The ECJ also ruled that industrial action was justified insofar as it compelled businesses to comply with the Posted Workers Directive. But unions could not strike to force more generous business practices than those required by the directive. Unions complained the ruling flipped the intent of the directive on its head.
“The Posting of Workers Directive — which is, in its own words, a minimum directive setting out minimum levels of protection for workers — became the maximum directive,” said Janlöv.

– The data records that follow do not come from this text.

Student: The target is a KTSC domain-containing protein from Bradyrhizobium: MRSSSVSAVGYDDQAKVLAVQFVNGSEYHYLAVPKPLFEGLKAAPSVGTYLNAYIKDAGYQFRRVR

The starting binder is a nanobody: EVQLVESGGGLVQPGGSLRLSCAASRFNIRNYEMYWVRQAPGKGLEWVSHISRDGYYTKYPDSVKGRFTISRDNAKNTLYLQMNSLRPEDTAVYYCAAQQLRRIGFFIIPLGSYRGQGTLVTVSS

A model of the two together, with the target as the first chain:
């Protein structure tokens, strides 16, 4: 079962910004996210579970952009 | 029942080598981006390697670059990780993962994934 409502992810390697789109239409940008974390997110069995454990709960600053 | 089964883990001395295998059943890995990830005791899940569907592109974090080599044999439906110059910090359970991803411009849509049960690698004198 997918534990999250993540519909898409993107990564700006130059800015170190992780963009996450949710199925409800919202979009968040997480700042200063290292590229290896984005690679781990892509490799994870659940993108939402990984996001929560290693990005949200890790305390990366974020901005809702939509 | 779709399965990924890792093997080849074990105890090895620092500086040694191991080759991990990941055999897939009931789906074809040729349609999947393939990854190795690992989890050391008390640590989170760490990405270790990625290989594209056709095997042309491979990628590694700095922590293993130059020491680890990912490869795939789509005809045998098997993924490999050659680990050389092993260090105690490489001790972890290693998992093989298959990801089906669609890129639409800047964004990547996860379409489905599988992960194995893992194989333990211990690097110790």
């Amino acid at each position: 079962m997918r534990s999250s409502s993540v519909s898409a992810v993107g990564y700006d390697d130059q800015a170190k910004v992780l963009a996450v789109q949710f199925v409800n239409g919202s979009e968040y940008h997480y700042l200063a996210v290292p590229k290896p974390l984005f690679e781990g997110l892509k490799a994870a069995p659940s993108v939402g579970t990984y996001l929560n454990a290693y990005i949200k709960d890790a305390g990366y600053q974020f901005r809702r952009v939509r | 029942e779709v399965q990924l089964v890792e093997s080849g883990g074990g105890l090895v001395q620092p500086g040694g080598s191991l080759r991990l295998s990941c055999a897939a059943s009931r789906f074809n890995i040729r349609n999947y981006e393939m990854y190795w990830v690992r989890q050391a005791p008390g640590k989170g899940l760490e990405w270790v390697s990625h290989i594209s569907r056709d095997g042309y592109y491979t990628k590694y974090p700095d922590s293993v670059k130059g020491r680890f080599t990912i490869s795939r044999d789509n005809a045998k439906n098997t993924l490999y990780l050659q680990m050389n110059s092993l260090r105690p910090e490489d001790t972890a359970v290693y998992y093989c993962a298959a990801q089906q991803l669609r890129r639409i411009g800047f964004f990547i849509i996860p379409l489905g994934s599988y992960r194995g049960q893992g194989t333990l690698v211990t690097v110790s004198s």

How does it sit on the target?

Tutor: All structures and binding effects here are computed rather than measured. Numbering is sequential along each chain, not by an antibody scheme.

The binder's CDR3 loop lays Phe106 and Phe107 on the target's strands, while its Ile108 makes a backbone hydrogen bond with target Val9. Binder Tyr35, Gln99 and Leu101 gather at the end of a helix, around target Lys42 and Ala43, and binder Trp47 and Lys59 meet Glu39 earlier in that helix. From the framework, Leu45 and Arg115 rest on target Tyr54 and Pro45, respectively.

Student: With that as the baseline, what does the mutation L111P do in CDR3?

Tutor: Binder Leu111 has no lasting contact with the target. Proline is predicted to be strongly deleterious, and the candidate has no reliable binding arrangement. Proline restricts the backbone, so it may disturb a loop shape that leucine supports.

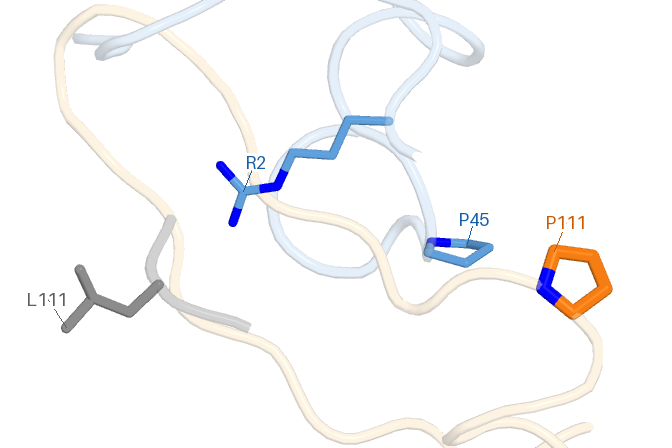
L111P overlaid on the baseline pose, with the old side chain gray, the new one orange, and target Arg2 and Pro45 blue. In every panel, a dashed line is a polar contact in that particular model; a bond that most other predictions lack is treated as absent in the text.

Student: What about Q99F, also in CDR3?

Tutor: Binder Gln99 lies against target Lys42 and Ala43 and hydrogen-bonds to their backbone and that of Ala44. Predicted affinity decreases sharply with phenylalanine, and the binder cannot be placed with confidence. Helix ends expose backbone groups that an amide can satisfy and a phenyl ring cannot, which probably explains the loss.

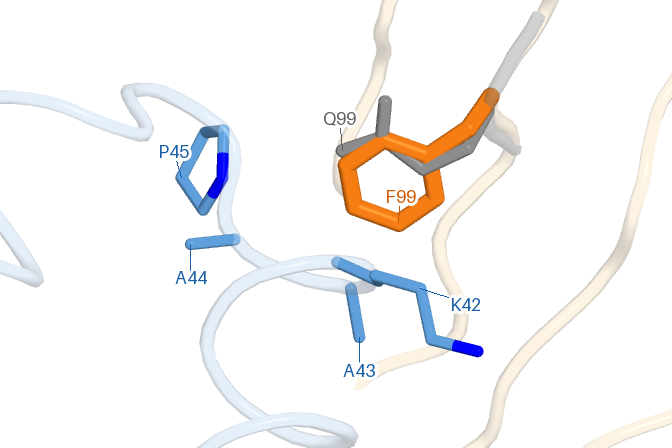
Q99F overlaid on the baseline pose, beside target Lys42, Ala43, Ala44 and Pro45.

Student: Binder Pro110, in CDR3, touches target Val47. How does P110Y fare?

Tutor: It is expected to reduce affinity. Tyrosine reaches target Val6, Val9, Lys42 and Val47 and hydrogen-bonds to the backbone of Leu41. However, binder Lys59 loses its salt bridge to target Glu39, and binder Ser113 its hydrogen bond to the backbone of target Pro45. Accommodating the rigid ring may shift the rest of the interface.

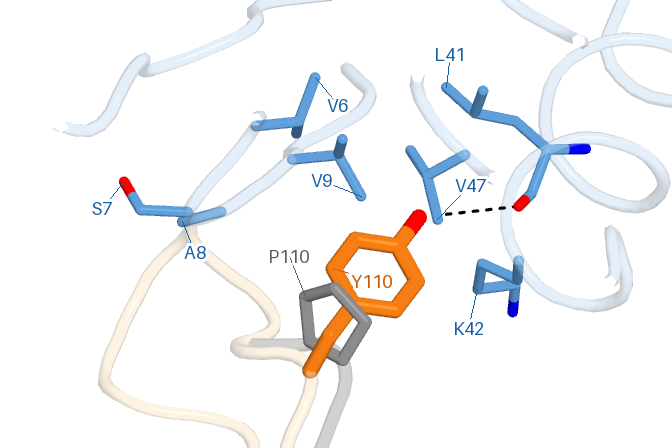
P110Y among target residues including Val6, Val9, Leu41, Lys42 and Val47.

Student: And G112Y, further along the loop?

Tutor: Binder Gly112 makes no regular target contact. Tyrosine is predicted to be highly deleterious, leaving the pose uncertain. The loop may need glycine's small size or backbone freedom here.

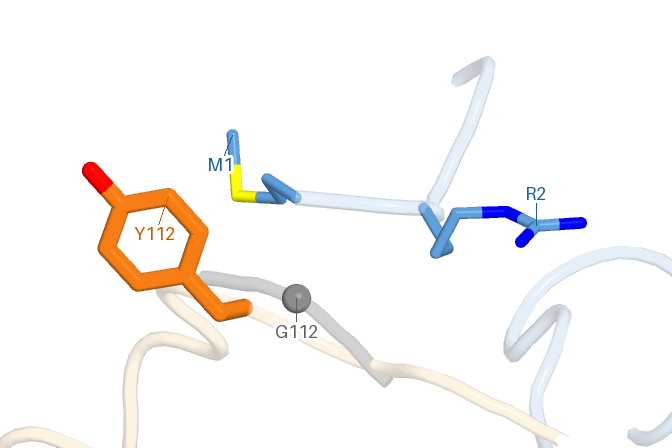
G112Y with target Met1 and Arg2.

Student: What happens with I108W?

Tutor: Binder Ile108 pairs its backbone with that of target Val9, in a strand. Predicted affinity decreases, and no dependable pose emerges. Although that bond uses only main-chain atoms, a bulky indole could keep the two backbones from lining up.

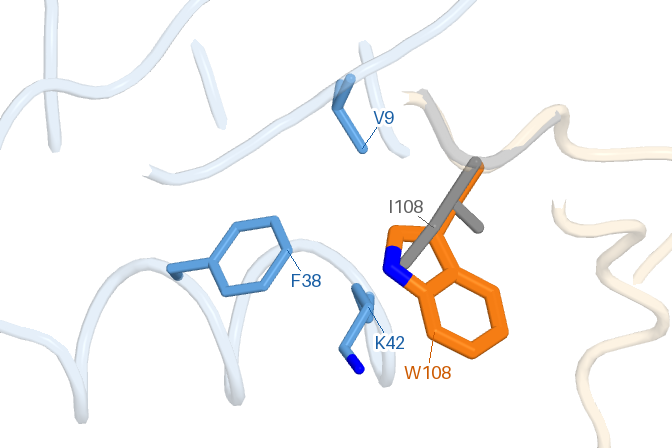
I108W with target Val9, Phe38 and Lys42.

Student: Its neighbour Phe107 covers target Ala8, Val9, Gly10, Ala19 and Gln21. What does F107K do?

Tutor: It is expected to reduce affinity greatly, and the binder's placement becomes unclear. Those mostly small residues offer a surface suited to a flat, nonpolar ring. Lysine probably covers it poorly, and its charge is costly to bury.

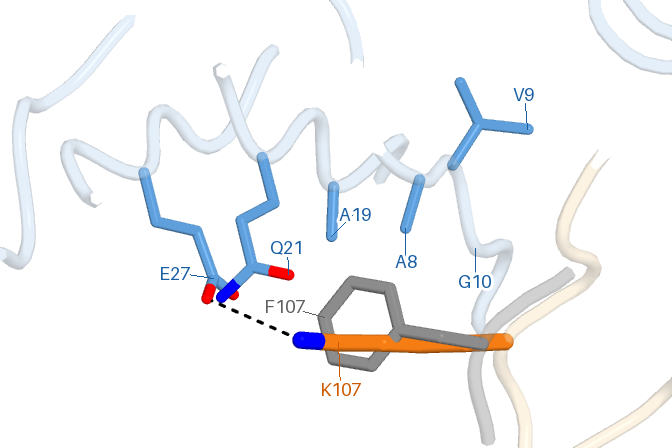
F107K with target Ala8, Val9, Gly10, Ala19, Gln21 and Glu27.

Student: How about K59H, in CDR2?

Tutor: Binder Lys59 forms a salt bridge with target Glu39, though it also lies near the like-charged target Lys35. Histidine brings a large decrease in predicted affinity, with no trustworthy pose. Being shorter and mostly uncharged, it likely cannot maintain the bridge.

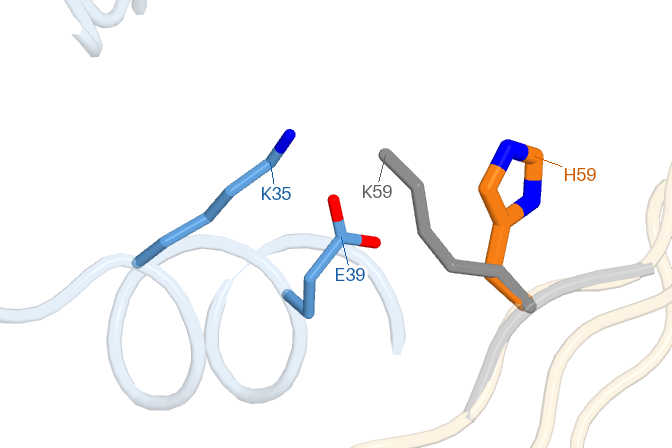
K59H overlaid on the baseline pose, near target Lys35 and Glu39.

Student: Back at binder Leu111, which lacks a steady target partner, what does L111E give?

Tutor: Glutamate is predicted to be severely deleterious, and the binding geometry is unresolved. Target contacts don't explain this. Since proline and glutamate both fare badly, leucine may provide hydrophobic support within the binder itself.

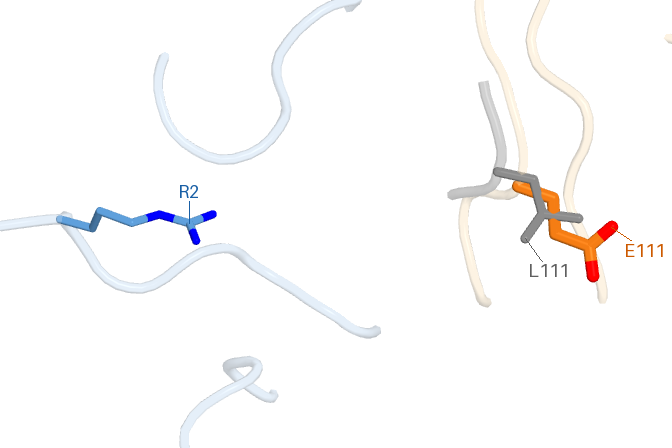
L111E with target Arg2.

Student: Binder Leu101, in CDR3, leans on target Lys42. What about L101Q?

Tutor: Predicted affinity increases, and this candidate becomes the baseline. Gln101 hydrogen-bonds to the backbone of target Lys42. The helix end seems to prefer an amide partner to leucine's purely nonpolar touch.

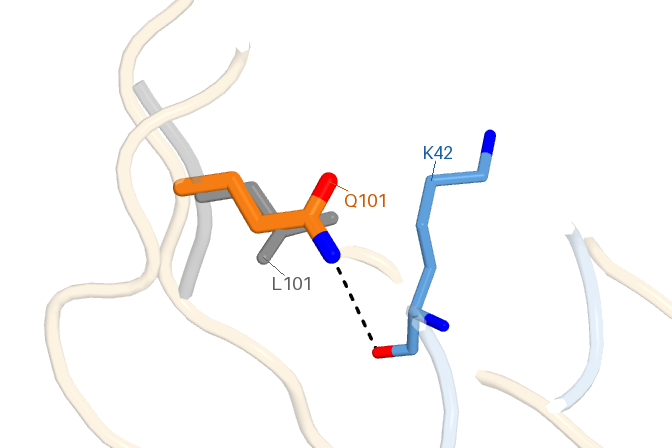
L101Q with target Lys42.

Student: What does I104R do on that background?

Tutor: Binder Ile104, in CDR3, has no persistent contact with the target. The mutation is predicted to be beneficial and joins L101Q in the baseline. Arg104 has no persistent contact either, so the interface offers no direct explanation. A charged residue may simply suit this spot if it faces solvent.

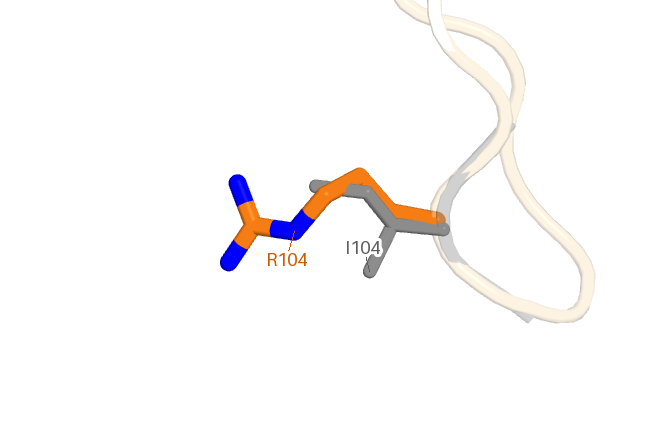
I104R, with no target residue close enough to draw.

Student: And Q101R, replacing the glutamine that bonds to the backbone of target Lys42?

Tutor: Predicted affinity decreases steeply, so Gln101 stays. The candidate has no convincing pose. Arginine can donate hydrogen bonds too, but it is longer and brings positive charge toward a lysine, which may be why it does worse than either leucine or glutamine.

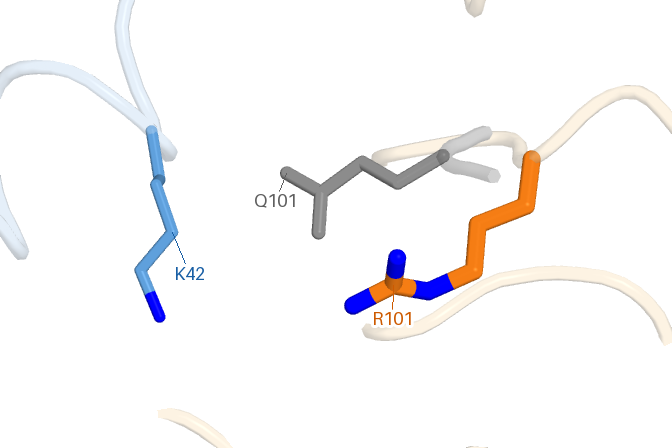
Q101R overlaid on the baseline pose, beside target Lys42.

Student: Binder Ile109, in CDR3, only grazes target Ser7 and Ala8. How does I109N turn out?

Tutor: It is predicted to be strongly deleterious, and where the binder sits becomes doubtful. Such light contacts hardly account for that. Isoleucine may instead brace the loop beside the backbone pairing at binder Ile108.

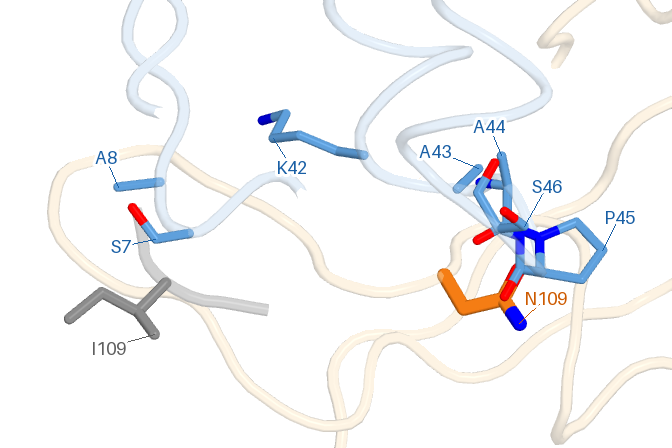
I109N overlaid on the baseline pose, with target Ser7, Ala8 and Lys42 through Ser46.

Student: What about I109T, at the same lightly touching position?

The consequences for unions were stark and immediate. Before the Laval ruling, the Swedish LO says it tended to achieve roughly 100 signed collective agreements per year with employers in the construction sector. In 2008, the year immediately following the Laval judgment, they racked up 40 agreements. They’ve held steady at roughly 30 agreements per year since.
Nonetheless, Kirkegaard said he has yet to see a significant impact on Scandinavian labor standards.
“There have been many cases that are functionally similar to the Laval case where you have a local labor union protesting the circumstances under which a Polish firm — or wherever they’re from — is operating with foreign workers in domestic markets,” he said. “This happens all the time. But I would say that by and large these firms will either be picketed, blockaded or forced to operate on circumstances that are similar to those faced by domestic firms."